После нашего позорного бегства из душевой, соседки просто начали издеваться над нами. Подловят иной раз кого-нибудь из нас в коридоре, одна спереди, другая сзади, и начинают сходиться, расставив руки. Глаза чёрные горят, рты приоткрыты, сквозь крупные зубы слышится то ли смех, то ли рычание. Рванёшься вперёд или назад - обязательно схватят и облапают вдвоём, сладострасно приговаривая: 'Иф, иф, иф :' Тьфу, ты!

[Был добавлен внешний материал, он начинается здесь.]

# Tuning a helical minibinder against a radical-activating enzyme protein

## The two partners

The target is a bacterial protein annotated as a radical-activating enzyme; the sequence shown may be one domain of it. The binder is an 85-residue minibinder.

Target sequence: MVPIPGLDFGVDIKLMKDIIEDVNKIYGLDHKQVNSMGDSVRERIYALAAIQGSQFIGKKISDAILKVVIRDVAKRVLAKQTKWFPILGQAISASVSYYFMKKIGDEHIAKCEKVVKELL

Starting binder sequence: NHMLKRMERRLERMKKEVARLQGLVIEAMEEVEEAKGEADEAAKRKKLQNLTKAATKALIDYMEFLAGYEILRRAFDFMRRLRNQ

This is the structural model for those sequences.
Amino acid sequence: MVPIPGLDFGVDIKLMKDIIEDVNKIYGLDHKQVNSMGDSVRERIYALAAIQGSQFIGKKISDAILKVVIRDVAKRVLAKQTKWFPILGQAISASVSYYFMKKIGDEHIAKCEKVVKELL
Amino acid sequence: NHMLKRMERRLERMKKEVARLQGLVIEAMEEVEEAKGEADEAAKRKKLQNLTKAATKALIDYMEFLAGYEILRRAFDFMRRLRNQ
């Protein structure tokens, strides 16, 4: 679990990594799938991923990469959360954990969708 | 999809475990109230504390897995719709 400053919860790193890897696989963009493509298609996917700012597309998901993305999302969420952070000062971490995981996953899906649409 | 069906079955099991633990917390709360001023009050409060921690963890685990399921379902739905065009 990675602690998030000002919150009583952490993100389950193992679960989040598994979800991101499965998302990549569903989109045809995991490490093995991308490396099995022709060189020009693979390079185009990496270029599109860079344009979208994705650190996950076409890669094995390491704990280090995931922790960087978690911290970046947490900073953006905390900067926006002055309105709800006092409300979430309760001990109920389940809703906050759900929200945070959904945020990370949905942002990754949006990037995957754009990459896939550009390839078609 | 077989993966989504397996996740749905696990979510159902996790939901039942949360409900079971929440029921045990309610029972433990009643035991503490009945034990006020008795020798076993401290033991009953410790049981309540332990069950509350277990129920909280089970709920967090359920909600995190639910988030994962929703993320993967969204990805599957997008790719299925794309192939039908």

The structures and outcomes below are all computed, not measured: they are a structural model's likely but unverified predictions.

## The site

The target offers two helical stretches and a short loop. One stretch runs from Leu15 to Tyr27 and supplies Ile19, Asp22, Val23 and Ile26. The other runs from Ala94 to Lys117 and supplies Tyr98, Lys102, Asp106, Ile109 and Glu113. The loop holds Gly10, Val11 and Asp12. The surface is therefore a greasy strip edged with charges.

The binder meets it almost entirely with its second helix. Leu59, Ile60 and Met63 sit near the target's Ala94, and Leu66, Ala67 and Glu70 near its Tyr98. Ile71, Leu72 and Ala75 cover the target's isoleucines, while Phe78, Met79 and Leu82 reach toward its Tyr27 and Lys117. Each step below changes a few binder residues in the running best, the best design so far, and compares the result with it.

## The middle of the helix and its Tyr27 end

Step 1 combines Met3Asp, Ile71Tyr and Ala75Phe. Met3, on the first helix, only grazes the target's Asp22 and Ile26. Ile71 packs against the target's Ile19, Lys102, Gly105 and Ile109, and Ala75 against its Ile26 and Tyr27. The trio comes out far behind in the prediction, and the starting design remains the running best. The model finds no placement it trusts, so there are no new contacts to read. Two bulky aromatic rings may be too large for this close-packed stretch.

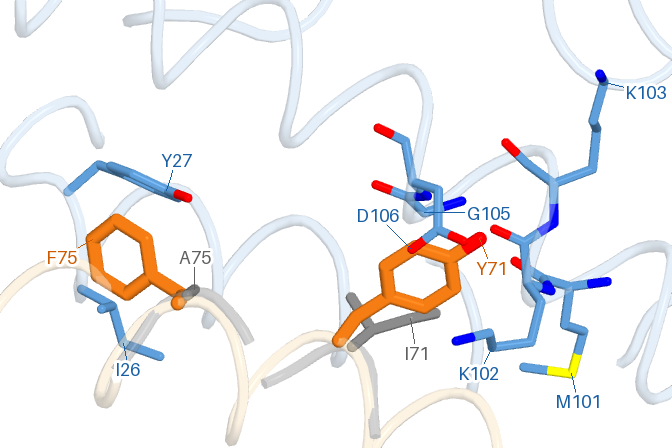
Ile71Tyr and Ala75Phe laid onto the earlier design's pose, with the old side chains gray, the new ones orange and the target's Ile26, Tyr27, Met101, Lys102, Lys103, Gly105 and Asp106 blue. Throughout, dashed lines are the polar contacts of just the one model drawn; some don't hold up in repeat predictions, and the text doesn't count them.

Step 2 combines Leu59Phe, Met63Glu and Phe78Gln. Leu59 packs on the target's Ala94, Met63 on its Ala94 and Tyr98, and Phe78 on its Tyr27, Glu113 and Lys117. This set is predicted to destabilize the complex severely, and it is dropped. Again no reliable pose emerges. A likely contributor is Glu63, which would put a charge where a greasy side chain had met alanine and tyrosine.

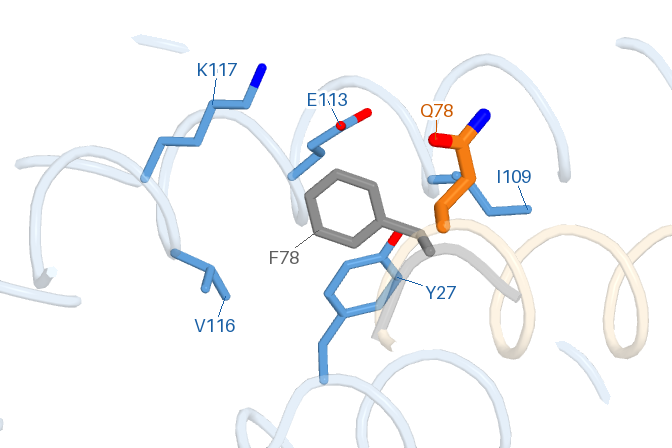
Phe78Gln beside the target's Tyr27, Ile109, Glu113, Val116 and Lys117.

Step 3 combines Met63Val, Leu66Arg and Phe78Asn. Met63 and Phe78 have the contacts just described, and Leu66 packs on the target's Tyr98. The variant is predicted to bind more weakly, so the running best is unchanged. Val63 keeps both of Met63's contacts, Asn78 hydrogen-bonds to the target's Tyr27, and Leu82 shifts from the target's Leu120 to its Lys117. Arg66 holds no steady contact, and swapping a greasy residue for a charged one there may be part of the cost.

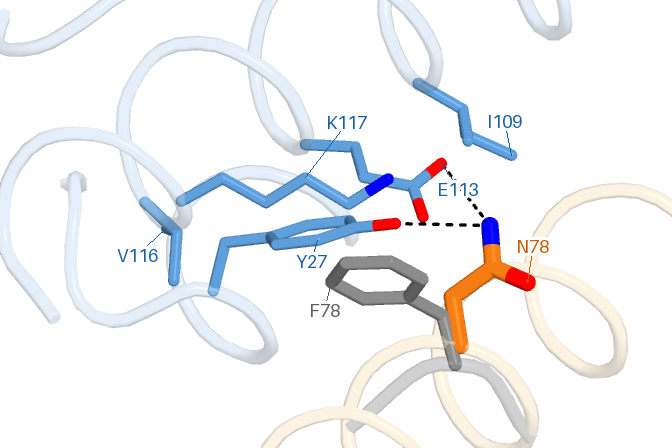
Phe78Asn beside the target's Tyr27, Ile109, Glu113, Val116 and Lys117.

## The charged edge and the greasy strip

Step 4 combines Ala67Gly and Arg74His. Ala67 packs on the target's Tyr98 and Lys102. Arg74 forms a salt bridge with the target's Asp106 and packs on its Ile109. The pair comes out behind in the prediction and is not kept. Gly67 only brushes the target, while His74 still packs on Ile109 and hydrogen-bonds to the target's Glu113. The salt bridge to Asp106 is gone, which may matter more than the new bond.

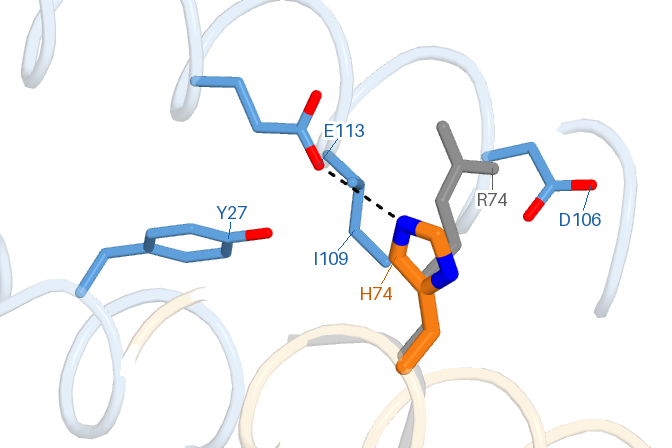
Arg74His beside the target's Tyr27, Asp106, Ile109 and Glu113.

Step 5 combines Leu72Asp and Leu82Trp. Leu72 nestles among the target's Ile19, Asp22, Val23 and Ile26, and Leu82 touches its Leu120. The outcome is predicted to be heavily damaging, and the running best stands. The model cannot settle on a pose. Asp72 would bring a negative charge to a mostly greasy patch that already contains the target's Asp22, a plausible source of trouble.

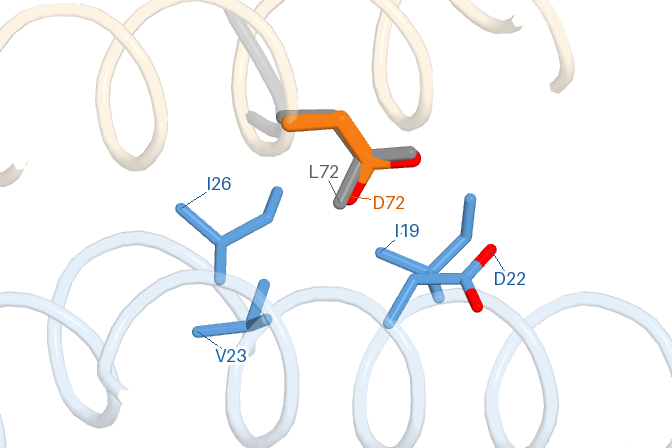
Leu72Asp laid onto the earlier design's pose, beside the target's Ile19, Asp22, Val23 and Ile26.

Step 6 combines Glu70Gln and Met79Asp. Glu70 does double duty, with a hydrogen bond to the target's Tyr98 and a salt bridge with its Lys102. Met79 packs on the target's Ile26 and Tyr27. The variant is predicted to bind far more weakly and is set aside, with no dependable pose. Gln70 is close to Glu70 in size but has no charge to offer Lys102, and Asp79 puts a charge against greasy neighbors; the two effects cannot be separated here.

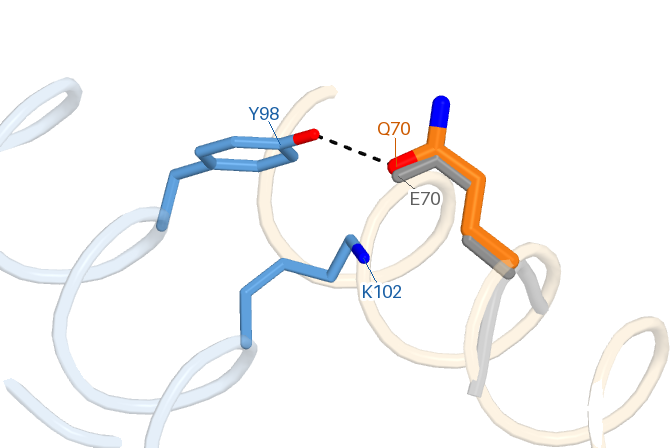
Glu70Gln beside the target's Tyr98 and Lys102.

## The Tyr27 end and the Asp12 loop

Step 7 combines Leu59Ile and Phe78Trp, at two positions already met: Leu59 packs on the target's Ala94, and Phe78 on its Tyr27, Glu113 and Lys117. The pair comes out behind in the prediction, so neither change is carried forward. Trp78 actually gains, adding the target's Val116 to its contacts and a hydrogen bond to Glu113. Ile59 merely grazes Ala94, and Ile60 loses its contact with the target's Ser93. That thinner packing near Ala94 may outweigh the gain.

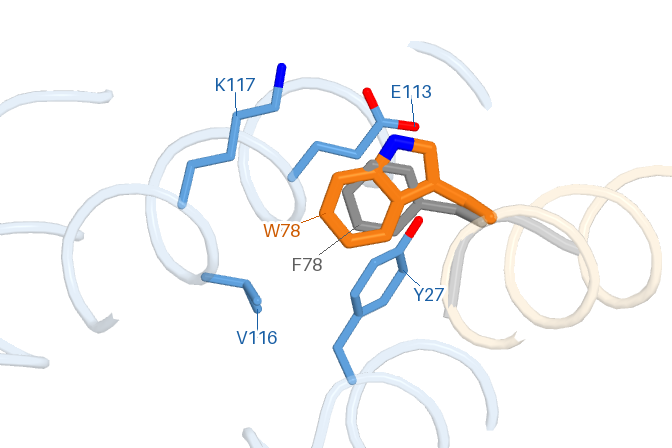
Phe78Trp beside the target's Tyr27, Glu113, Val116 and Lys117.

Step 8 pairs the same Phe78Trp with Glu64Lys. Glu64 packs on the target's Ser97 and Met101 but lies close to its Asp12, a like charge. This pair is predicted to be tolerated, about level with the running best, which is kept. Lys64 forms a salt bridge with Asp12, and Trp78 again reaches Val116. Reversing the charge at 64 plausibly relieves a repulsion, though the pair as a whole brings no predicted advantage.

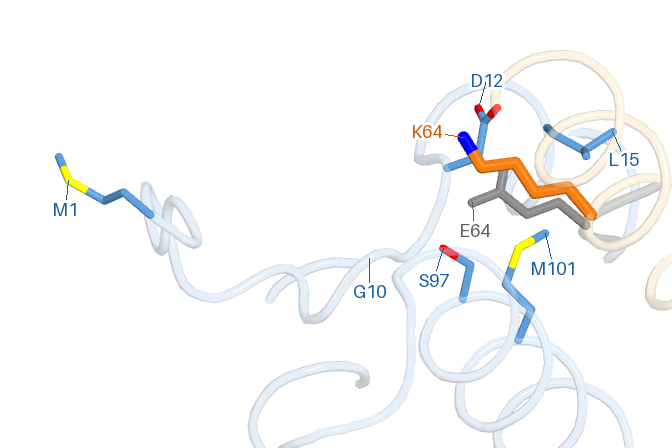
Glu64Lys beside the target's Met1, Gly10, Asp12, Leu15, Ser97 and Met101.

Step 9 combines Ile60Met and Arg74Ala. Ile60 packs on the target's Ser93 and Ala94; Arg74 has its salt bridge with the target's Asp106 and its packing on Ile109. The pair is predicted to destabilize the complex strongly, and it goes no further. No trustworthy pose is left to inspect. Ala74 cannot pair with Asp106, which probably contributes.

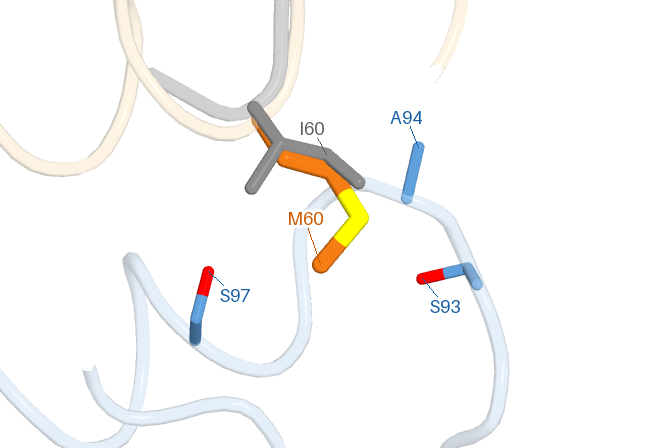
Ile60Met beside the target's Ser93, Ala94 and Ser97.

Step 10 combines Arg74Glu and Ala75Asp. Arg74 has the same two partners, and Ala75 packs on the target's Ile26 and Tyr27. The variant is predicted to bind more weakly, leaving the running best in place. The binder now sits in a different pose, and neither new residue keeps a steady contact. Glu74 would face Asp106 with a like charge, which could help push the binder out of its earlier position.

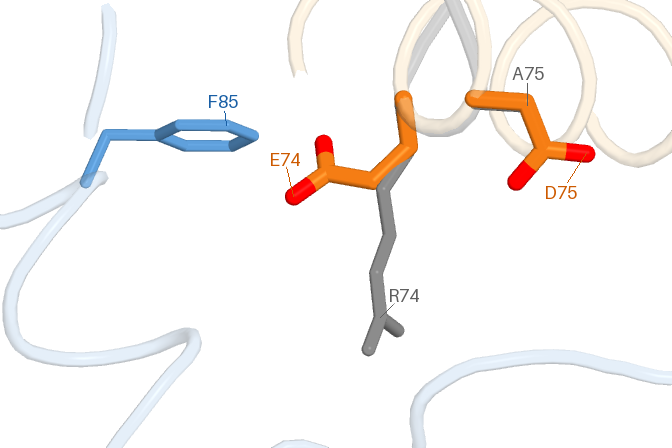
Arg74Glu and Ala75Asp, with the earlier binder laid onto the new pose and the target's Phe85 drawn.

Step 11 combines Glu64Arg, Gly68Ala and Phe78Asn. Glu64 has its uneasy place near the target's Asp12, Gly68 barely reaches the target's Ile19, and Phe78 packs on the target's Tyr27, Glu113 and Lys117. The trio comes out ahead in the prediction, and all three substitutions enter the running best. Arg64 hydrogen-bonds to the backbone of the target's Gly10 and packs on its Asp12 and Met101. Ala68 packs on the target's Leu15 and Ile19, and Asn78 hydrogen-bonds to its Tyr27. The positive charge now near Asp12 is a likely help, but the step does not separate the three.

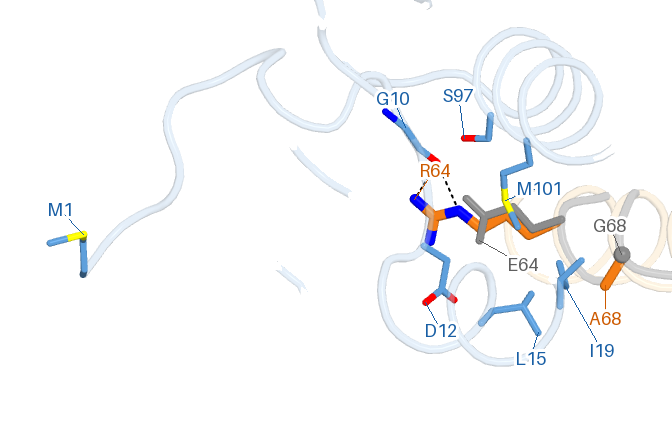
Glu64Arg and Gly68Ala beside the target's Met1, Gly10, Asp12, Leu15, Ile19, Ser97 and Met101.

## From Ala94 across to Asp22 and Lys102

Мы - штангист, мастер спорта - я, и акробат-перворазрядник Толик, чувствовали себя несчастными девственниками, попавшими в какое-нибудь африканское племя. Бить по морде? Неудобно как-то, да и явно проигрышно. Жаловаться Немцову - засмеют на всю жизнь. Оставалось запираться и не попадаться, что мы пока и делали.
Вечерами, перед встречей с нашими девушками, мы с Толей обычно принимали стимулирующий массаж в стиральных машинах. Поясняю. В подвале общежития была студенческая прачечная с огромными стиральными машинами активаторного типа. Это были баки из нержавейки с большую бочку величиной, в боках которых вращался активатор - небольшой диск с гладкими выступами. Вечером, когда прачечная почти всегда была свободна, мы запирали дверь на щеколду, набирали в стиральные машины тёплой воды, садились в них и включали активатор. Вода приятно массировала кожу, разминая мышцы - лучше любой джакузи!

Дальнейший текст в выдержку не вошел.